**WHAT IS REQUIRED**
Only lines with the string "hydrophobic" are wanted. Pull them out of the data.

**Stored entries**
::::::::::

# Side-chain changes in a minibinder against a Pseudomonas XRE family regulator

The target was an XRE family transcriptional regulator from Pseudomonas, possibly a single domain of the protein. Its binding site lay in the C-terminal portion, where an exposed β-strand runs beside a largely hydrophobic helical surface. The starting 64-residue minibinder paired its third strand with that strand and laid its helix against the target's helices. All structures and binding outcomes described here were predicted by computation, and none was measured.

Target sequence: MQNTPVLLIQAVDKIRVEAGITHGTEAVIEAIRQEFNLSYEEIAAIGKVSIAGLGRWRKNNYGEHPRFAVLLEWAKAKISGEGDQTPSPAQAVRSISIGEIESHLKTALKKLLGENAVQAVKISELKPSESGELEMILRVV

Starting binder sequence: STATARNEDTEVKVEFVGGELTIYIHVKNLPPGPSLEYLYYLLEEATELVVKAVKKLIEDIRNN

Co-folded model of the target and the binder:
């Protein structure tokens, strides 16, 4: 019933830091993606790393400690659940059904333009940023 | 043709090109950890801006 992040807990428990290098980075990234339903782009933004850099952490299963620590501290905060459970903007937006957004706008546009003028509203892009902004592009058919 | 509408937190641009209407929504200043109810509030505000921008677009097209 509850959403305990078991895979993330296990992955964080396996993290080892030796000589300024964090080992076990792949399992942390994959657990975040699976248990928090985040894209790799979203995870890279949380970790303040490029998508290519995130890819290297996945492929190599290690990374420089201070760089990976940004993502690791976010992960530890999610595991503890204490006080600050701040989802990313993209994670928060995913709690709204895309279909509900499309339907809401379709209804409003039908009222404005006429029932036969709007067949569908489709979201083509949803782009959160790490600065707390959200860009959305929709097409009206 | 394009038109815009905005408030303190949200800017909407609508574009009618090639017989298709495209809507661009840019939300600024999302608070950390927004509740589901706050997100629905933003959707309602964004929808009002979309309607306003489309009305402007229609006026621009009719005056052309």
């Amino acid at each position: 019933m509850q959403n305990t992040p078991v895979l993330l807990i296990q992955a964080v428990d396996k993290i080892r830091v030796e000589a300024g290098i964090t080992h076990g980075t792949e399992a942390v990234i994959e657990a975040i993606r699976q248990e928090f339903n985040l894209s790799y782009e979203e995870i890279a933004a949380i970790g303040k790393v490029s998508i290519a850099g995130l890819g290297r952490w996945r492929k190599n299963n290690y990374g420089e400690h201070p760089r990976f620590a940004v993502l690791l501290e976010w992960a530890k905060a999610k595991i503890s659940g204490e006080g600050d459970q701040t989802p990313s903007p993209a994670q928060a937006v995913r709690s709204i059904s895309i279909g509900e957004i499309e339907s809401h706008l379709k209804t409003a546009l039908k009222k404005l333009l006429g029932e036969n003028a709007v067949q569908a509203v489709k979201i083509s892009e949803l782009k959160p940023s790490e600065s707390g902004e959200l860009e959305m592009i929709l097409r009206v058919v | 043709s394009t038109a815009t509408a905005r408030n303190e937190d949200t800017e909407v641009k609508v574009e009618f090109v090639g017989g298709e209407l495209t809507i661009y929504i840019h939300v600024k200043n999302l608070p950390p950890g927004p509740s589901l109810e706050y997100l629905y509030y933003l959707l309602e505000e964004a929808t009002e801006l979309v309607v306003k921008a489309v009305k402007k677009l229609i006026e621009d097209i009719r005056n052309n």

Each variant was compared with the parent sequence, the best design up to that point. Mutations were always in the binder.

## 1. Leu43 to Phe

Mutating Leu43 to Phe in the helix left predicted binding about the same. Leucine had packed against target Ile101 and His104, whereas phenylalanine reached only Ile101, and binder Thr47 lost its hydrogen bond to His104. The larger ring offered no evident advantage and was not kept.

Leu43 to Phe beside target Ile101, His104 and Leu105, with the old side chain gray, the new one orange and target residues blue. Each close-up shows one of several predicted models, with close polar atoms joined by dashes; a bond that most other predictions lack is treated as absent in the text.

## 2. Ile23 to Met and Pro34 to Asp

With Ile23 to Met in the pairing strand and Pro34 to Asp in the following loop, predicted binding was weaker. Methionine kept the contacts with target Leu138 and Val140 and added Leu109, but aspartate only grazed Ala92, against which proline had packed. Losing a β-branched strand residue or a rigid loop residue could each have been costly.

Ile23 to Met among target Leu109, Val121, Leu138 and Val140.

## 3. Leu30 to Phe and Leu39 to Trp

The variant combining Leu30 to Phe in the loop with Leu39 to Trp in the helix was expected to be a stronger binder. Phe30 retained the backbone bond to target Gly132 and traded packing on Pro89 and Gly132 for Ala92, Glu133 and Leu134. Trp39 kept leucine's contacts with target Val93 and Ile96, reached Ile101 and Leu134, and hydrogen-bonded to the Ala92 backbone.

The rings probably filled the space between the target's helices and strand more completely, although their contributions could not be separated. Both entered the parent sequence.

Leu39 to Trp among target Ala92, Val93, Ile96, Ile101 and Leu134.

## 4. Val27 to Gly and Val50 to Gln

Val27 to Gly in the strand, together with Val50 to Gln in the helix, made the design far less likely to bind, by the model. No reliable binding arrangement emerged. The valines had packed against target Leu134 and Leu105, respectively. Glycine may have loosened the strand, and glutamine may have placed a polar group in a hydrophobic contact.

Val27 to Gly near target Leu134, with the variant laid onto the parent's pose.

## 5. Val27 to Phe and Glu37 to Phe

::::::::::

**ANSWER TO THIS PROBLEM**
The target was an XRE family transcriptional regulator from Pseudomonas, possibly a single domain of the protein. Its binding site lay in the C-terminal portion, where an exposed β-strand runs beside a largely hydrophobic helical surface. The starting 64-residue minibinder paired its third strand with that strand and laid its helix against the target's helices. All structures and binding outcomes described here were predicted by computation, and none was measured.
Val27 to Gly in the strand, together with Val50 to Gln in the helix, made the design far less likely to bind, by the model. No reliable binding arrangement emerged. The valines had packed against target Leu134 and Leu105, respectively. Glycine may have loosened the strand, and glutamine may have placed a polar group in a hydrophobic contact.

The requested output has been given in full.